= Beginning of Section =

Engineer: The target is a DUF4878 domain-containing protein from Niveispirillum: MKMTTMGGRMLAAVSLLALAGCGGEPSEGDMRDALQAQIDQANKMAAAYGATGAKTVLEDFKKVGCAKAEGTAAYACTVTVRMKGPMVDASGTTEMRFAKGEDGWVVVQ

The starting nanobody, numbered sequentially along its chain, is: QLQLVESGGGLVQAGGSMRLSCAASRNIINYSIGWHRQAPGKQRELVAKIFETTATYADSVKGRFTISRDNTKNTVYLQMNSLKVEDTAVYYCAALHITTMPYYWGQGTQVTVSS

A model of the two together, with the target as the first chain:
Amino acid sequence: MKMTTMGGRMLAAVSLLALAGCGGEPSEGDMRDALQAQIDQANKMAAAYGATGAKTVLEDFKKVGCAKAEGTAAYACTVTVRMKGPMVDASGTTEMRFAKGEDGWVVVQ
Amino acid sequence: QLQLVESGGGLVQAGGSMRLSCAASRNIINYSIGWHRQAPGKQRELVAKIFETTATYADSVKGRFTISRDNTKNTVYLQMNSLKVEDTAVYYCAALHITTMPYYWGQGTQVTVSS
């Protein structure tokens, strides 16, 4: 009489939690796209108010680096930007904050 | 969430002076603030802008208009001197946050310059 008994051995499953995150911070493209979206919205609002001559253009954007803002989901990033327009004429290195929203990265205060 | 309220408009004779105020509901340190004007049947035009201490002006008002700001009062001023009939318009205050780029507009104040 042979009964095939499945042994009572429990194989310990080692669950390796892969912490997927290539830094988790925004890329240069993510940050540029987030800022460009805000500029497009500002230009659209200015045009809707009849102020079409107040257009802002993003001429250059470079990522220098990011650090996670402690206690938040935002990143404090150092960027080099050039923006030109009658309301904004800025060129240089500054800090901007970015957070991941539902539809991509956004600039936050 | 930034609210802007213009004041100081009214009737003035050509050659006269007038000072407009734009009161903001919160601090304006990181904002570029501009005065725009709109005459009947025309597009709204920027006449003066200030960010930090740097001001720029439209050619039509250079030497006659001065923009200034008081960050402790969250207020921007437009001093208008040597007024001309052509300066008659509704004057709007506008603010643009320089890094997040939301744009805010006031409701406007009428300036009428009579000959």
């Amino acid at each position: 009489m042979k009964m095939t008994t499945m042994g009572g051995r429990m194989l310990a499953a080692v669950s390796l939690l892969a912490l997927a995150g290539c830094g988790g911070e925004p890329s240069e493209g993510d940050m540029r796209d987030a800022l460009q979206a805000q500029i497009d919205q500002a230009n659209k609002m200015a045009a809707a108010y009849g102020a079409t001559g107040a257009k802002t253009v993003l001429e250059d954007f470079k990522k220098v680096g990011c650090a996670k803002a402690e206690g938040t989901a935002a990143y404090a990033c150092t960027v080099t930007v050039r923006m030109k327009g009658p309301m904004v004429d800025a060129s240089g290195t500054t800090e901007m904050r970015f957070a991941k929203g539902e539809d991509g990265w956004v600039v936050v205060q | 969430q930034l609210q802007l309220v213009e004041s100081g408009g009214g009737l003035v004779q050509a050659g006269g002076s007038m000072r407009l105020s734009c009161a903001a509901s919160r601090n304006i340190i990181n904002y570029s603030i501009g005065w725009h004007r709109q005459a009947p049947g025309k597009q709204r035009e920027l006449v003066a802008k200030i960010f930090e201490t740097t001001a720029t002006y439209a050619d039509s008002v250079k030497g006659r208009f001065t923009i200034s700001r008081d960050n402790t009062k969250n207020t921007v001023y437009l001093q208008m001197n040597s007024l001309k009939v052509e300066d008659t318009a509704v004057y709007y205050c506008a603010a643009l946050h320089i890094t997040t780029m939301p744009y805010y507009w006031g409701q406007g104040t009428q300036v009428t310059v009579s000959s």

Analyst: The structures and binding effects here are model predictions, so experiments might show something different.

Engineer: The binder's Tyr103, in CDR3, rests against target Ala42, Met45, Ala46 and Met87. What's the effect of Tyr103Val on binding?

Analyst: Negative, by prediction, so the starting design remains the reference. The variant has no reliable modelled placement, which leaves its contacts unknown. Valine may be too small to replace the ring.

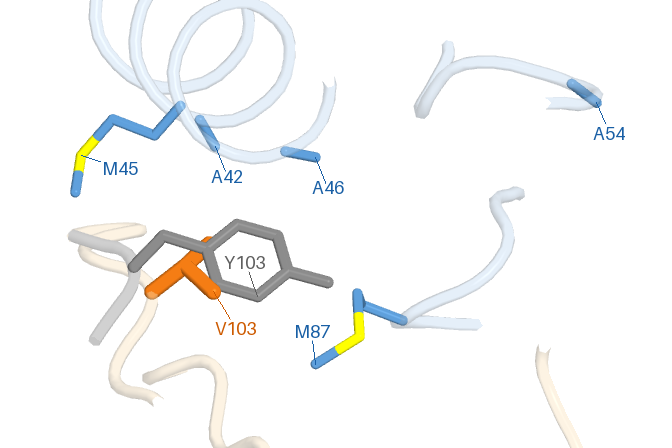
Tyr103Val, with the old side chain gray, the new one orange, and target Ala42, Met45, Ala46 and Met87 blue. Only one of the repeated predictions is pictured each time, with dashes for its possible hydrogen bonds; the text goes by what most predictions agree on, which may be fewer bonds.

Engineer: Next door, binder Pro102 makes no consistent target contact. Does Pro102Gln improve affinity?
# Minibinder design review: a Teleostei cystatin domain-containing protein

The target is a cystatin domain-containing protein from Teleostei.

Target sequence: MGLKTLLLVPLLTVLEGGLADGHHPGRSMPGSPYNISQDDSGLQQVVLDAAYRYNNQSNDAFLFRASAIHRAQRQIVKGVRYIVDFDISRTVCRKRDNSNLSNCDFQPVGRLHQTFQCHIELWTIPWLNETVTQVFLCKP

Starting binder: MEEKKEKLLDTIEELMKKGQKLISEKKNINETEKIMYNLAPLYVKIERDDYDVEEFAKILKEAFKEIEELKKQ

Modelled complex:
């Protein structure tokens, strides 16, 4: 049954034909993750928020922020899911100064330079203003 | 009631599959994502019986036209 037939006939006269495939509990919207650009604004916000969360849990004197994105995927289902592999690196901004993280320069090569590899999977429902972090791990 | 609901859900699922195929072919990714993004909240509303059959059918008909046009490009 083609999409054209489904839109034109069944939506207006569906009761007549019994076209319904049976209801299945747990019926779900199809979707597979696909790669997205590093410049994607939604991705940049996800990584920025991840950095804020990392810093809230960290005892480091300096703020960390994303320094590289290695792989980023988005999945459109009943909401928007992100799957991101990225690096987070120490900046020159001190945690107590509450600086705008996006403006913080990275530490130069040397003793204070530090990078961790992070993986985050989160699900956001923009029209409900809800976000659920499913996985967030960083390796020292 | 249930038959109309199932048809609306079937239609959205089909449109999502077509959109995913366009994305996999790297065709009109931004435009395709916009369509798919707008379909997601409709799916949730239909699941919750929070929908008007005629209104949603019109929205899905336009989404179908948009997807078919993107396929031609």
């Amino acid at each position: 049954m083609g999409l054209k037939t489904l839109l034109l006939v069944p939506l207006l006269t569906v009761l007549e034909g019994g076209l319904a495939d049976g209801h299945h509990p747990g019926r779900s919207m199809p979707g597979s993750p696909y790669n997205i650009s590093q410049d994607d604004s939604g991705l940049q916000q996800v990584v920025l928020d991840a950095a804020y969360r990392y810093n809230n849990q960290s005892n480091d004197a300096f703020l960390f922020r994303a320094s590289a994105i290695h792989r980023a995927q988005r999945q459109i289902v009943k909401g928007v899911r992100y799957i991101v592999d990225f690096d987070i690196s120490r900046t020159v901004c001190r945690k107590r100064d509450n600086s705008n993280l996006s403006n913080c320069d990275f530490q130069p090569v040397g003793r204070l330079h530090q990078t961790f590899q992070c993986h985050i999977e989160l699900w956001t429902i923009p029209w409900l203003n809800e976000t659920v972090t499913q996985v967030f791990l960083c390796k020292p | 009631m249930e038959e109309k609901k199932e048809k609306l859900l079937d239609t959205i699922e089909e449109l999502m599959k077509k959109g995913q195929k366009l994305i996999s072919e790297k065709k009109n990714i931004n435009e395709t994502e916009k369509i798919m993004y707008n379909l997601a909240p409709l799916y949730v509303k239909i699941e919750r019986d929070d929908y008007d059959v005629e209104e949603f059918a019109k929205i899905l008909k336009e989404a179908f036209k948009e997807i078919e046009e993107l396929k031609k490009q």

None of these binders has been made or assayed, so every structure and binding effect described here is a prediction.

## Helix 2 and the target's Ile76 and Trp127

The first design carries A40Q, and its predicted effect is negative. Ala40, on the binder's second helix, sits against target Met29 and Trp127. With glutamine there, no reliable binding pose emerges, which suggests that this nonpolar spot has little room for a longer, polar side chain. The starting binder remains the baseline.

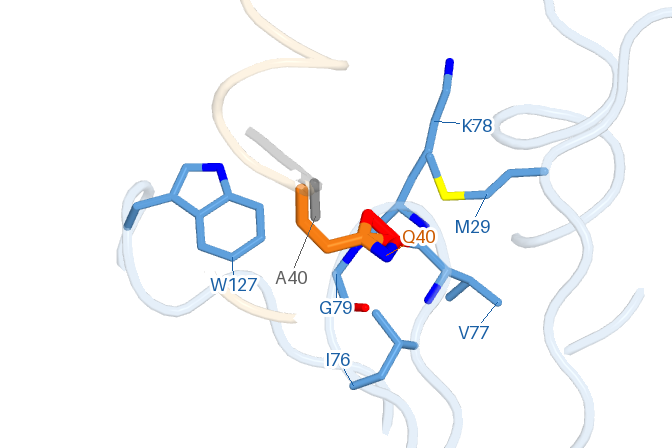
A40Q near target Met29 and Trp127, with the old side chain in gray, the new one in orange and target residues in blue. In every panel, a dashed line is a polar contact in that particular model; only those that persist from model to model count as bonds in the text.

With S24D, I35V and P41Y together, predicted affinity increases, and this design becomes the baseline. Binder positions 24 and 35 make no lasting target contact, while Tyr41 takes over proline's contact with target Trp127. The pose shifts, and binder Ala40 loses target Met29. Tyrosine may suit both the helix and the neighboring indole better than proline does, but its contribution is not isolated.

= End of Section =

PROBLEM DESCRIPTION
From the listing, copy each line containing the word "Analyst".

COMPLETED EXERCISE
Analyst: The structures and binding effects here are model predictions, so experiments might show something different.
Analyst: Negative, by prediction, so the starting design remains the reference. The variant has no reliable modelled placement, which leaves its contacts unknown. Valine may be too small to replace the ring.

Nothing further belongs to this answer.